• [Records from a data source]:
----------
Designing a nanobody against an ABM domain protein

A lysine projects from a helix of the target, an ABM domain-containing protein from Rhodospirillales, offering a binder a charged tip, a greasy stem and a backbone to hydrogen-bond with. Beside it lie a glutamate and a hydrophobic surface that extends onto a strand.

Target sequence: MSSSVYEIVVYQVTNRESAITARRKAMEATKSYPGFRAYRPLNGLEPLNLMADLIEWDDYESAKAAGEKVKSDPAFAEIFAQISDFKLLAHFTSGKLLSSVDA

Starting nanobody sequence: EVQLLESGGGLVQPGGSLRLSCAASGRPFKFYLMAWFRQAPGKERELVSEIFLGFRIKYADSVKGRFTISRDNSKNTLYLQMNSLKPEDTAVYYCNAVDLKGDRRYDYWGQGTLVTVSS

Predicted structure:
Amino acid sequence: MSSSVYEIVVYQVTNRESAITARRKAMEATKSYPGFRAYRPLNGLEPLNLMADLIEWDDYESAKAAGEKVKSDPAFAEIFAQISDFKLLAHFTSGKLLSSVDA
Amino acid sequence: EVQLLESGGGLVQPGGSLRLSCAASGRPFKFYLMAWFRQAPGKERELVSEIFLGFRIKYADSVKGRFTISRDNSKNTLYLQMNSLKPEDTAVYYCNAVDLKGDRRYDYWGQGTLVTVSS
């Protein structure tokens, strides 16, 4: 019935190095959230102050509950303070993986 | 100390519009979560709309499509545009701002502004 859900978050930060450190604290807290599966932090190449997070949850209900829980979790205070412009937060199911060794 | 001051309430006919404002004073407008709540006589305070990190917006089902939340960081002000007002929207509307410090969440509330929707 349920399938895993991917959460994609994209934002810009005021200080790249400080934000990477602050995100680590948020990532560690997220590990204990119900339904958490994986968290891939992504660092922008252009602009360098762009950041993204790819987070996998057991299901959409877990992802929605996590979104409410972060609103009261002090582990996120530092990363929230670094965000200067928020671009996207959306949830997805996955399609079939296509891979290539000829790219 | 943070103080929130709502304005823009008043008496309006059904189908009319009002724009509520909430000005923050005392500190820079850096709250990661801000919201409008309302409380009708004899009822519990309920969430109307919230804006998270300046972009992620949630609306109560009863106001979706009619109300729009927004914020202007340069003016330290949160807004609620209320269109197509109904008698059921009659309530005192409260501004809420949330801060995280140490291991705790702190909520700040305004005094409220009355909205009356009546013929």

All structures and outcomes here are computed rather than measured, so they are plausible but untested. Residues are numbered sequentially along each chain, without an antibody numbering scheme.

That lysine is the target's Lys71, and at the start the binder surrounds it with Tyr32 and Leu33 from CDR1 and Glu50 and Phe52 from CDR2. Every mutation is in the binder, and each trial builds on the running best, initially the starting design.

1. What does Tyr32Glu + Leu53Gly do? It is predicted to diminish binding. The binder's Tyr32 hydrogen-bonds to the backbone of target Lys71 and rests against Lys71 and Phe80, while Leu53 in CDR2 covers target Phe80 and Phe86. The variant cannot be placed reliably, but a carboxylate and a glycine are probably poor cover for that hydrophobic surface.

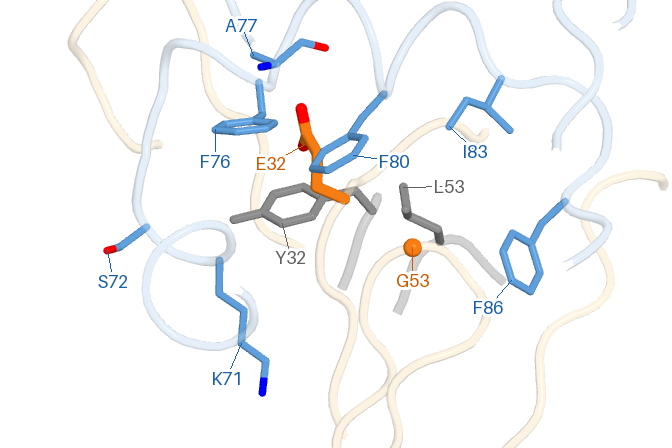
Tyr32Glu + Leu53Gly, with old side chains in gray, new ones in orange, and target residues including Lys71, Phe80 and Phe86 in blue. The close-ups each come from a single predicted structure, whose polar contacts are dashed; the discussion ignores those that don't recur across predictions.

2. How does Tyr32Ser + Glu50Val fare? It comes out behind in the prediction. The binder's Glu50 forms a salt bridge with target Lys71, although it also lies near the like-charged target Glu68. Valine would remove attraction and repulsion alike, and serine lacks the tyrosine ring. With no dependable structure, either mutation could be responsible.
----------
• [EXERCISE DIRECTIONS]: Your response should be made up of the lines in the data that contain the word "hydrogen".

• [SOLUTION BELOW]:
A lysine projects from a helix of the target, an ABM domain-containing protein from Rhodospirillales, offering a binder a charged tip, a greasy stem and a backbone to hydrogen-bond with. Beside it lie a glutamate and a hydrophobic surface that extends onto a strand.
1. What does Tyr32Glu + Leu53Gly do? It is predicted to diminish binding. The binder's Tyr32 hydrogen-bonds to the backbone of target Lys71 and rests against Lys71 and Phe80, while Leu53 in CDR2 covers target Phe80 and Phe86. The variant cannot be placed reliably, but a carboxylate and a glycine are probably poor cover for that hydrophobic surface.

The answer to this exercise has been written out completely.